- Un Français sur 5 doit attendre entre 1 et 2 mois pour voir un généraliste.
- 43 % des Français attendent entre 2 et moins d’un an pour voir un spécialiste.
- Les délais pour les opérations se sont allongés avec la pandémie, mais ils tendent à baisser et à retrouver leur niveau antérieur.
Une étude de la Dress a révélé le 1er juin que la durée de passages aux urgences avait augmenté de près d’une heure en 10 ans. Mais l’attente n’est pas uniquement problématique face aux accidents et imprévus de la vie. Elle l’est aussi pour les chirurgies programmées et les consultations.
"Les bienfaits escomptés du traitement étant retardés, les patients continuent d’endurer douleur et handicap plus longtemps qu’ils ne devraient, ce qui risque de nuire à leur convalescence", rappelle l’Organisation de coopération et de développement économiques (OCDE) dans son rapport Panorama de la santé 2025 paru en novembre dernier. Or, les patients de certains pays peuvent attendre de longues semaines pour voir un médecin, une infirmière ou même subir leur opération.
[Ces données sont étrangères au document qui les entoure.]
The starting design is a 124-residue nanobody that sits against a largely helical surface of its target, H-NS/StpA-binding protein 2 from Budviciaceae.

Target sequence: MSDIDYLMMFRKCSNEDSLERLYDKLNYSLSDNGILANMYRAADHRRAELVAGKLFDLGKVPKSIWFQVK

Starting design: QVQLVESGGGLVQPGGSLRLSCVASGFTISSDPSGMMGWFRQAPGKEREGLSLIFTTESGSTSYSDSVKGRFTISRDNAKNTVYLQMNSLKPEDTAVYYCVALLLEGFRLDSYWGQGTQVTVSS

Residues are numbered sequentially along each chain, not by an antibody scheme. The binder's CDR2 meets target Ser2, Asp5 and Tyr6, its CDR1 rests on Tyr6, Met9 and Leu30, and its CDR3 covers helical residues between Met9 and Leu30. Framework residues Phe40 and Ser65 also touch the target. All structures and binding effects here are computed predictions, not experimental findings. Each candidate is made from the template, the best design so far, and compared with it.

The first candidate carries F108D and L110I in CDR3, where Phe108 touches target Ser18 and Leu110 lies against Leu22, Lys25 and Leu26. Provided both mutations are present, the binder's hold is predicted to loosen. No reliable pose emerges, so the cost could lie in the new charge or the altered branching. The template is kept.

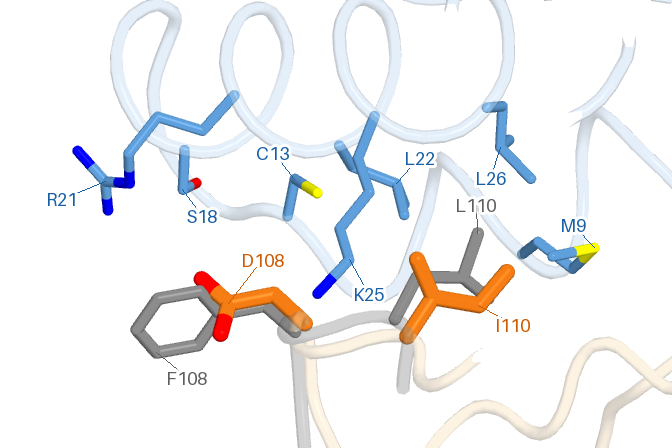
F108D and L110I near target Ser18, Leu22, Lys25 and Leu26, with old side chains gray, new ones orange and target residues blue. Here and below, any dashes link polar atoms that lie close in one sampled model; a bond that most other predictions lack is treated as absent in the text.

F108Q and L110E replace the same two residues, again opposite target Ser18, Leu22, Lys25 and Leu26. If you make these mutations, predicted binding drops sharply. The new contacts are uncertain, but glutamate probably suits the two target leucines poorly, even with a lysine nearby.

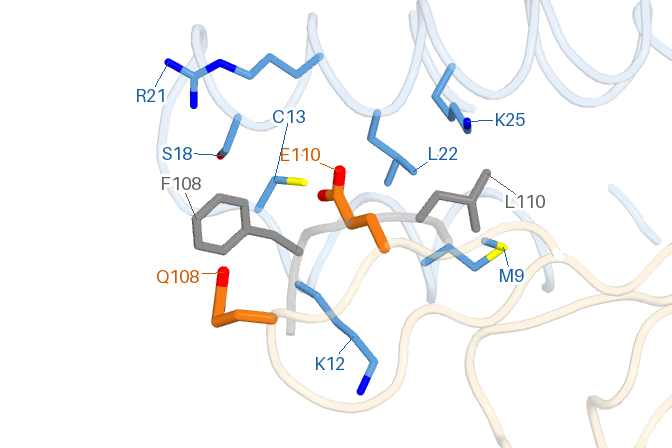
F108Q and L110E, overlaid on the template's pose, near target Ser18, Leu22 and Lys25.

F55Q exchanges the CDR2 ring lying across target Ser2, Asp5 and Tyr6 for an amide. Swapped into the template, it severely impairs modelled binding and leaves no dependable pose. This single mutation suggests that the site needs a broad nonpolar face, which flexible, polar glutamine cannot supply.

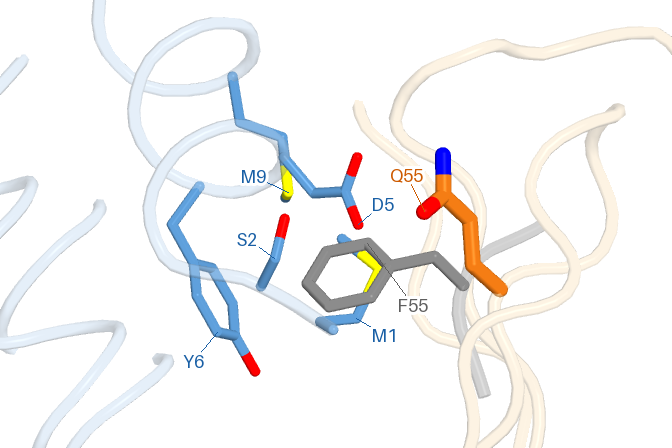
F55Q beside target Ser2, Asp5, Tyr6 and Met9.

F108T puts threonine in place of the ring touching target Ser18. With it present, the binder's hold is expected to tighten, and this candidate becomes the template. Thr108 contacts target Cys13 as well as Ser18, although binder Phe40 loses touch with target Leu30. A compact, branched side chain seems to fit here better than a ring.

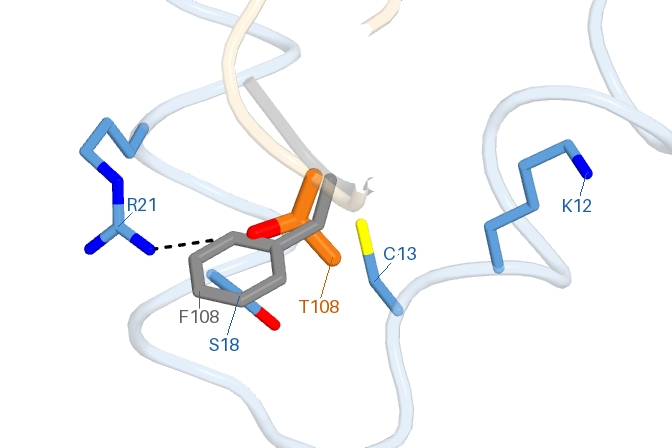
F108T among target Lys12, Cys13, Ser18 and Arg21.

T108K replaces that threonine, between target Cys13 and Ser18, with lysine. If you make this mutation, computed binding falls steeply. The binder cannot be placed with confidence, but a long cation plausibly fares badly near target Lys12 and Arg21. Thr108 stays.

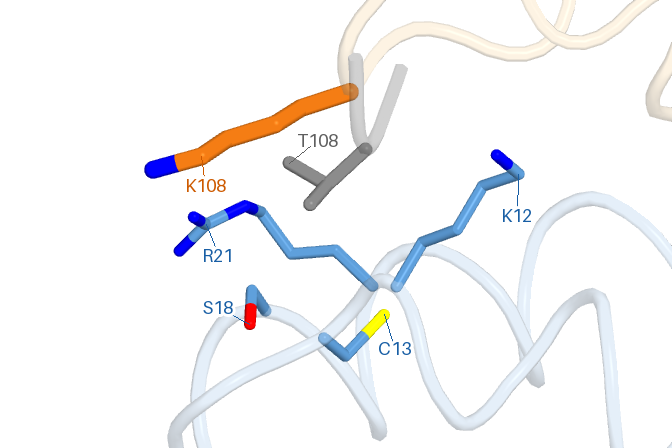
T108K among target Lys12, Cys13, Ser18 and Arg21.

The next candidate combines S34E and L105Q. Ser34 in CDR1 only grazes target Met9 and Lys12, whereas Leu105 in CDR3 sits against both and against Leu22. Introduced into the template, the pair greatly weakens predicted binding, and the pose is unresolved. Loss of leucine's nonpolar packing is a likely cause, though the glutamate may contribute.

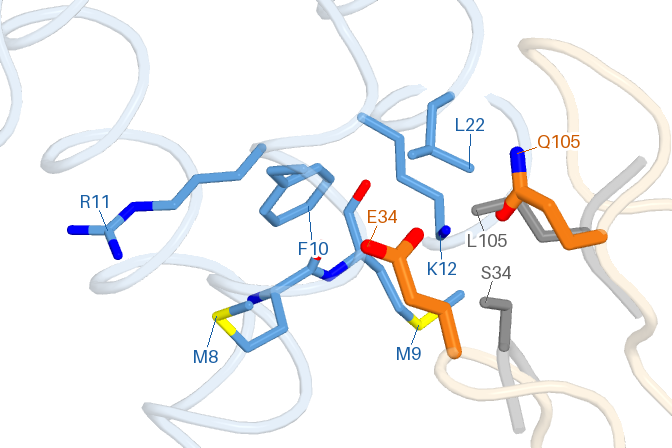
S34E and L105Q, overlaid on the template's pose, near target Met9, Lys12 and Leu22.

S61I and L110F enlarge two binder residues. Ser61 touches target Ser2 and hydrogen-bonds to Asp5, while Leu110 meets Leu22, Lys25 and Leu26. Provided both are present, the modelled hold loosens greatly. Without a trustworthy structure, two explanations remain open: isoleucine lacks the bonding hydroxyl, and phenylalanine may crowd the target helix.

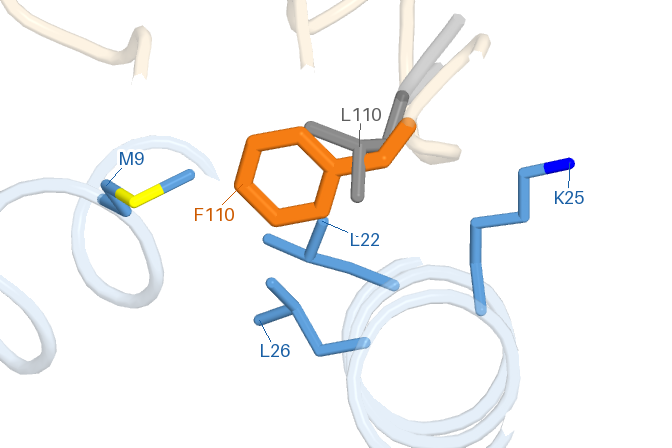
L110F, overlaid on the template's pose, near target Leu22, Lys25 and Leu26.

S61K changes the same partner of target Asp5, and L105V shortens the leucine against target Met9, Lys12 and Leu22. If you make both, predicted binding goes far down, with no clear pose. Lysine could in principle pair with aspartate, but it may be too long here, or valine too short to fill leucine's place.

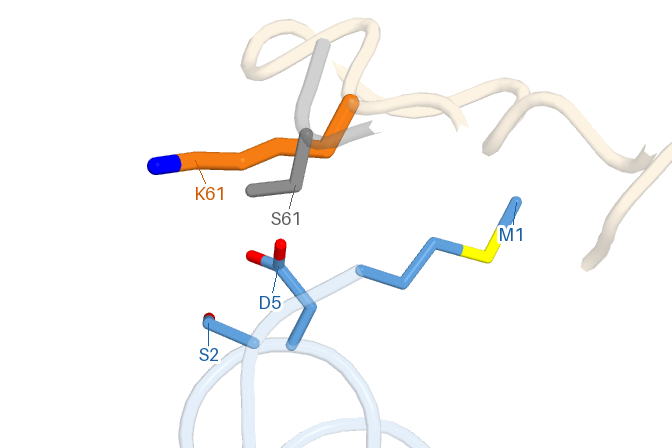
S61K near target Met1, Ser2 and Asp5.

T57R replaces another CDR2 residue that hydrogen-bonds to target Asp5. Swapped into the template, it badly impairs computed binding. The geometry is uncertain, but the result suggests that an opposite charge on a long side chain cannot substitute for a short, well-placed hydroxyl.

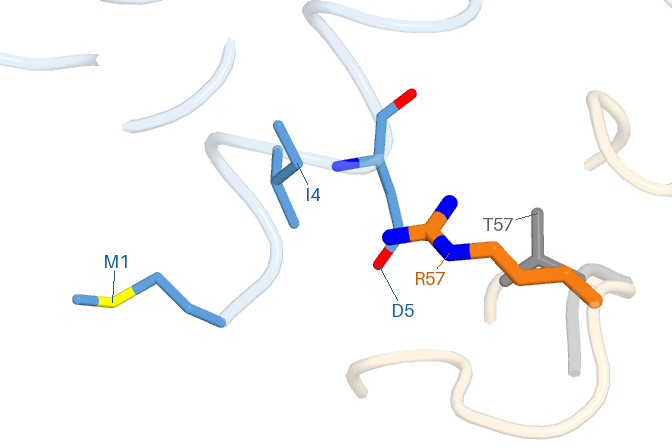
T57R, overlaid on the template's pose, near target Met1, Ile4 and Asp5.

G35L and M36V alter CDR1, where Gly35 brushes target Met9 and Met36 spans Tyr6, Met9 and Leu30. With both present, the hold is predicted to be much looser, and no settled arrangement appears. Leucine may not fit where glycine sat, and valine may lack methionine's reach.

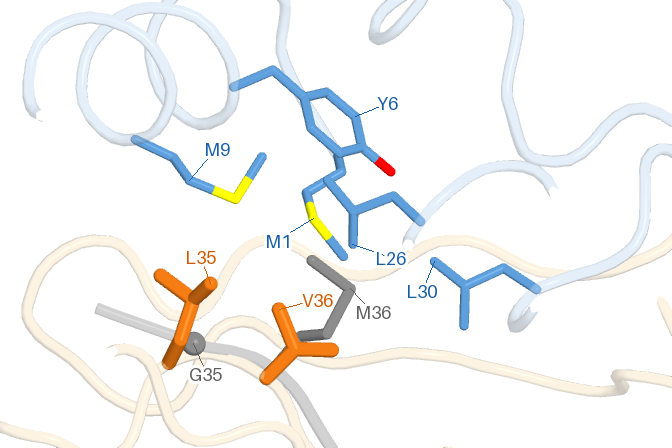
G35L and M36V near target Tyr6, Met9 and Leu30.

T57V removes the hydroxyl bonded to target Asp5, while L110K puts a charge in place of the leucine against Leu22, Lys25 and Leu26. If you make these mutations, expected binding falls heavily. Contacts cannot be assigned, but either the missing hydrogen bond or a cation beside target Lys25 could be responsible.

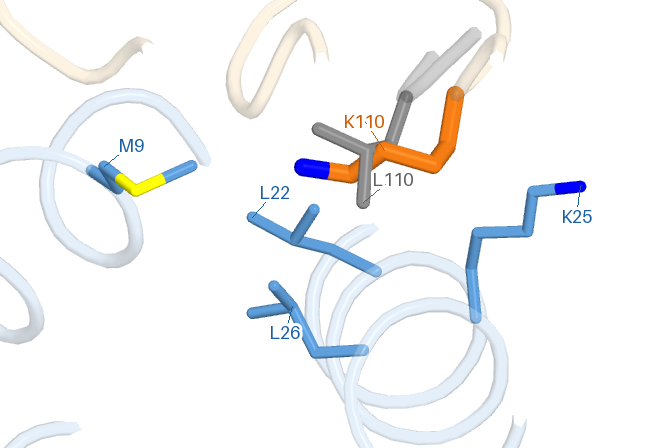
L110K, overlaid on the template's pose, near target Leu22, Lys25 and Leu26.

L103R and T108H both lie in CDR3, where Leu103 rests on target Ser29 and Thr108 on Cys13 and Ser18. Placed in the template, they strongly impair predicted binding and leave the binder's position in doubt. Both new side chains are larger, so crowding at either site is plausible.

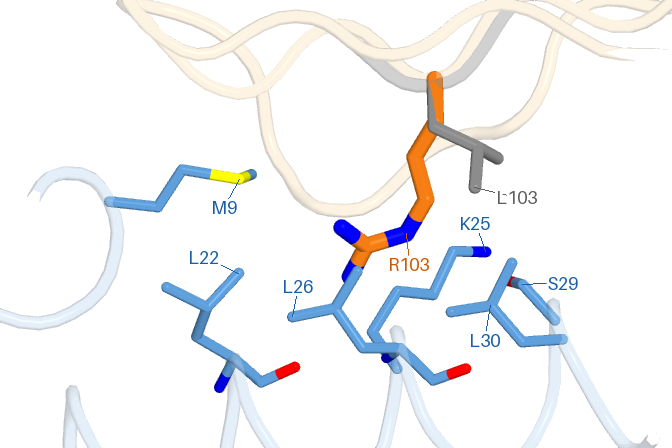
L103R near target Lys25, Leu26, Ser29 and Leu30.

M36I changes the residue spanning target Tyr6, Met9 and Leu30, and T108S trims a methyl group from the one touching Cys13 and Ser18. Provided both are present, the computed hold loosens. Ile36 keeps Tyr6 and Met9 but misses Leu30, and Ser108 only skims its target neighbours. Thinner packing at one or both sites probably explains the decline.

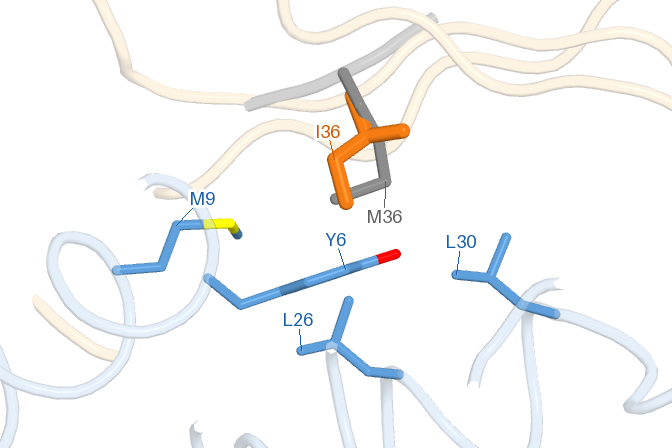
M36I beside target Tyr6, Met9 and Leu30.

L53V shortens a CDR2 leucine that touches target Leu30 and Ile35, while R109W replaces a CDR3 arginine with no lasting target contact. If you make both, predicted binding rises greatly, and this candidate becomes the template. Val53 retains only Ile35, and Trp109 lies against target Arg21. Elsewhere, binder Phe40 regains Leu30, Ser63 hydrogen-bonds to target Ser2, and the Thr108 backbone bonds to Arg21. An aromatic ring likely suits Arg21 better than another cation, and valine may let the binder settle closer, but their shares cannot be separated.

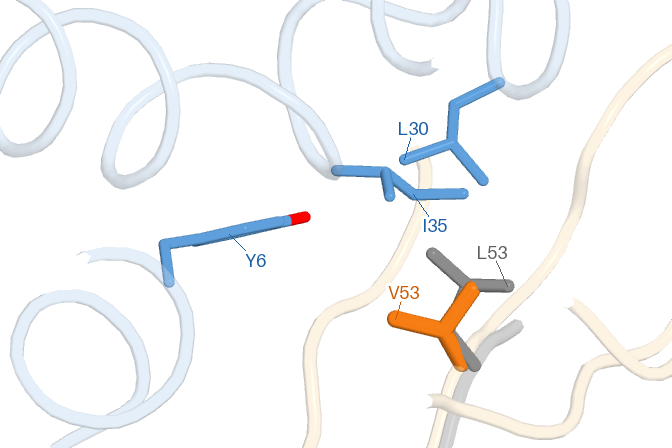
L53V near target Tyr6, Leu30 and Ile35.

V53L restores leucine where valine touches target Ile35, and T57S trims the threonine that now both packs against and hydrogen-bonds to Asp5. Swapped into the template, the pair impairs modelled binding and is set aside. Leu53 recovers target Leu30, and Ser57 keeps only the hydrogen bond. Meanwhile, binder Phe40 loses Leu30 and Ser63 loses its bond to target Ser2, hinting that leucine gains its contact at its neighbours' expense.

Consultation avec un spécialiste : près d’un Français sur deux attend entre 2 mois et un an
La France compte 3,8 médecins pour 1.000 habitants dans les zones métropolitaines et 2,5 pour 1.000 dans les régions isolées. Cette moyenne est bien en deçà de la moyenne globale de l’OCDE de 4,7 pour 1.000 et 3,9 pour 1.000 respectivement. Et cela se voit dans les délais de consultations. Avec le Canada et la Nouvelle-Zélande, la France affiche l’un des temps d’attente les plus importants. 20 % attendent plus d’une semaine pour consulter un généraliste ou une infirmière et 63 % patientent au moins deux jours.
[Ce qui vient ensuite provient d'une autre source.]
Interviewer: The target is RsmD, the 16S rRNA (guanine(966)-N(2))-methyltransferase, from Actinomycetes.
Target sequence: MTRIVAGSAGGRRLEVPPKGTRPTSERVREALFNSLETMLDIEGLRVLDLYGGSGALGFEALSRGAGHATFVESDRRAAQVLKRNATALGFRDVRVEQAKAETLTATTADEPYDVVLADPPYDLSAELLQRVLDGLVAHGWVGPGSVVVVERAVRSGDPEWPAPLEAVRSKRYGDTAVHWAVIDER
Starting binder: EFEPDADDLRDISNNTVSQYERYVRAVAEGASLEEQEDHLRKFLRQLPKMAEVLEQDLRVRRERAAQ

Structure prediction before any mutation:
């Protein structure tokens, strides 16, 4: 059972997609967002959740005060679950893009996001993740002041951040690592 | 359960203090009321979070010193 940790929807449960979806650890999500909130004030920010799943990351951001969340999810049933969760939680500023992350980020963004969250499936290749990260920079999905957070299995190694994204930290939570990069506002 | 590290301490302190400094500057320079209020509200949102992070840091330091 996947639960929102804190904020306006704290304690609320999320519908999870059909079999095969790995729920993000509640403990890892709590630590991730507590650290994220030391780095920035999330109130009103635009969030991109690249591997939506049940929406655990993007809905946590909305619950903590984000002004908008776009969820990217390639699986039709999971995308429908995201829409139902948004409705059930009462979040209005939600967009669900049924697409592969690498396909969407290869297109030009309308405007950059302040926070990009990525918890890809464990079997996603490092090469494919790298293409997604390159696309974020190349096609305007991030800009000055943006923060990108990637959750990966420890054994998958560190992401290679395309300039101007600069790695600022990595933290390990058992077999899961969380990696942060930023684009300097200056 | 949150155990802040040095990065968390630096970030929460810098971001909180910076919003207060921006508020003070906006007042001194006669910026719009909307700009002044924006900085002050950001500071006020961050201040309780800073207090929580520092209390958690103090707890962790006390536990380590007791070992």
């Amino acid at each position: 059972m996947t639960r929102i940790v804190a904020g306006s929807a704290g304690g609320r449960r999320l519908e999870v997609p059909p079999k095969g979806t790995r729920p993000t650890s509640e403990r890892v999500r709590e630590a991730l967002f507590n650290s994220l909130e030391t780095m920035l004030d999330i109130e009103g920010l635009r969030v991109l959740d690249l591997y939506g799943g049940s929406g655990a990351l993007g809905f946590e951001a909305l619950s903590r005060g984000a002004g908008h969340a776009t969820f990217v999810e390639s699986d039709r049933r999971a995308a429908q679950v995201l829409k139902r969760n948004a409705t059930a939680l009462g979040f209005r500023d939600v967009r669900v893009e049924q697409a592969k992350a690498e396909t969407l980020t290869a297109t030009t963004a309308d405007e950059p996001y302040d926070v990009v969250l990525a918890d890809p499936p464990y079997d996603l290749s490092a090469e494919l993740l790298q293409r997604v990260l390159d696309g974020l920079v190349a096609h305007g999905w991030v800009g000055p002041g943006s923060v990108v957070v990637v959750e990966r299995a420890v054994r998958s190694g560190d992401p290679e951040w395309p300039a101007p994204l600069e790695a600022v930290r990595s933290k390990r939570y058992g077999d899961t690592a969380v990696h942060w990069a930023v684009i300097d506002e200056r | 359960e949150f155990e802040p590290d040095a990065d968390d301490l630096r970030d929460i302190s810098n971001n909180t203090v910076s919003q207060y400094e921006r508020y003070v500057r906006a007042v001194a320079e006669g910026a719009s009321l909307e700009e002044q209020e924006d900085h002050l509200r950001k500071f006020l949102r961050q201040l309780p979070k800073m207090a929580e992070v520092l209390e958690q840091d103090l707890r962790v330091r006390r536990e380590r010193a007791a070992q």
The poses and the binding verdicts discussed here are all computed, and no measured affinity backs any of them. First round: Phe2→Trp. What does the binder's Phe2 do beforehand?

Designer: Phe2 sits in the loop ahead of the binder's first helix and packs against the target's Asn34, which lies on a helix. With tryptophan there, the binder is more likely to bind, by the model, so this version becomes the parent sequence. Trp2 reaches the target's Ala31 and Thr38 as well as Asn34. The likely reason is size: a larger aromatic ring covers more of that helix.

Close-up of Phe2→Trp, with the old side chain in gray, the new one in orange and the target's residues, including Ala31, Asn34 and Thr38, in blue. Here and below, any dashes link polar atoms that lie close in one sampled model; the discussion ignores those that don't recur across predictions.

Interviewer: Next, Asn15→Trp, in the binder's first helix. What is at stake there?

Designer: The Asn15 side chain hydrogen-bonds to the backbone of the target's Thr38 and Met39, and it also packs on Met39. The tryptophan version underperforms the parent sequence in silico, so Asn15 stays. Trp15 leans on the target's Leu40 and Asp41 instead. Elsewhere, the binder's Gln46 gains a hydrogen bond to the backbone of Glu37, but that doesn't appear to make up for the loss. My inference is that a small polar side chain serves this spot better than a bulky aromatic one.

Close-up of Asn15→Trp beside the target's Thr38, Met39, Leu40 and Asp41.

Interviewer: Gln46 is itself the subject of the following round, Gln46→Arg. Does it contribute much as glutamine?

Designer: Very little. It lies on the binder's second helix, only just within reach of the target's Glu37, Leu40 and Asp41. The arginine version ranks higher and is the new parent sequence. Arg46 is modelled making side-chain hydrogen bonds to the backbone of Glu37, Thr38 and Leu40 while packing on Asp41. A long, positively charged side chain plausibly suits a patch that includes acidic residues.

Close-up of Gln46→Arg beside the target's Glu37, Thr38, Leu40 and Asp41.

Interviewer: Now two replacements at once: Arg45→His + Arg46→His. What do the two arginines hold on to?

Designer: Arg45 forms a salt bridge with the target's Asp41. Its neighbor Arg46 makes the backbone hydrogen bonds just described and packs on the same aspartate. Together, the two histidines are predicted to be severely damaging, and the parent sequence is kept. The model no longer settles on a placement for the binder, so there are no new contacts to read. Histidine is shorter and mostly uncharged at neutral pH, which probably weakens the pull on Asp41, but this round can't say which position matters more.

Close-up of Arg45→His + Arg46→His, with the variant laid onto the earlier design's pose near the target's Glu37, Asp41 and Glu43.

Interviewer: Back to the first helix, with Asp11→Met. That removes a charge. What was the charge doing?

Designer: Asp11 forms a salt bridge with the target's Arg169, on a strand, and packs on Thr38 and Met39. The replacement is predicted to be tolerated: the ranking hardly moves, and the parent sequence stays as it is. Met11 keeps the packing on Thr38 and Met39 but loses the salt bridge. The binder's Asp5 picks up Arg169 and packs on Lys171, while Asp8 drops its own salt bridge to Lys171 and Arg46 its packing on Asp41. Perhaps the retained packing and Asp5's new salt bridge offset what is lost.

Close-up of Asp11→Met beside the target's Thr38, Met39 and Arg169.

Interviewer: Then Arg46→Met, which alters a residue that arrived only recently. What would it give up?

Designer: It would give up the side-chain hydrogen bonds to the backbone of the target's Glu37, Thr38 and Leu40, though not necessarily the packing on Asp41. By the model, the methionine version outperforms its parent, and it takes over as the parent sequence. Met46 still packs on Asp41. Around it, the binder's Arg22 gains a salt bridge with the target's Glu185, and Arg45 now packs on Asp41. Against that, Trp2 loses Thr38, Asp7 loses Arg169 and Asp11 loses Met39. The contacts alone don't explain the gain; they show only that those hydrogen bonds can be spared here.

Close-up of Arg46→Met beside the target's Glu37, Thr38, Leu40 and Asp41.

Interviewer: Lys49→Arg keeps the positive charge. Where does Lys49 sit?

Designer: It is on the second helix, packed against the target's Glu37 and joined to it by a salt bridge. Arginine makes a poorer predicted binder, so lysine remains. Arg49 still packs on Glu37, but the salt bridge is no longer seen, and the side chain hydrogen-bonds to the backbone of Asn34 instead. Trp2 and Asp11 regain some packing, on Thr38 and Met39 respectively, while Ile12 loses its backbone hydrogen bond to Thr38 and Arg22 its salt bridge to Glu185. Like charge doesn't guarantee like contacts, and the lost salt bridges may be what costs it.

Pour les spécialistes, la situation peut aussi être compliquée. Un Français sur 5 doit attendre entre 1 et 2 mois pour pouvoir aller à son rendez-vous. Il en est de même pour les Allemands et les Néerlandais. L’Hexagone présente en revanche le plus grand nombre de malades qui ont dû attendre entre 2 et moins d’un an (43 %) pour voir leur spécialiste. Au Canada et au Royaume-Uni, ils sont plus de 10 % ont déclaré avoir attendu plus d’un an. Ce taux n’est que de 2 % en France.
Remplacement de la hanche : près de deux ans d’attente en Slovénie
Avoir rencontré son docteur ne veut pas dire la fin de l’attente, le rapport montre que les délais pour se faire opérer peuvent aussi être longs. "En ce qui concerne l’opération de la cataracte, en 2024, la part des patients attendant plus de trois mois était comprise entre moins de 20 % en Pologne et en Hongrie, et plus de 70 % en Finlande et en Norvège", expliquent les auteurs du rapport. Si l’on considère le nombre médian de jours d’attente, les Espagnols, les Polonais, les Hongrois, et les Suédois sont bien mieux lotis que les Slovènes avec un temps d’attente de 50 jours ou moins contre 280 jours.
"Avant la pandémie, les délais d’attente tendaient à raccourcir dans la plupart des pays. Ils se sont considérablement allongés en raison de la crise sanitaire, puis ont retrouvé, ou commencé à retrouver, leur niveau antérieur dans la majorité des cas", ajoutent les experts.
Pour l’arthroplastie de la hanche - autre opération de plus en plus fréquente notamment en raison du vieillissement démographique et de l’augmentation des taux d’obésité - le pourcentage de patients devant attendre plus de trois mois est globalement identique à celui relevé pour l’opération de la cataracte. Le plus bas est enregistré au Danemark (19 %) et le plus élevé au Chili (87 %).
Par contre, le temps d’attente médian se révèle particulièrement important. En 2024, il allait de 67 jours en Suède et en Espagne à plus de six mois en Hongrie (209 jours), au Chili (313 jours), en Pologne (343 jours). Il faut même attendre près de deux ans pour se faire opérer en Slovénie (667 jours). Les chiffres de la France pour ces opérations ne sont pas présents dans ce rapport.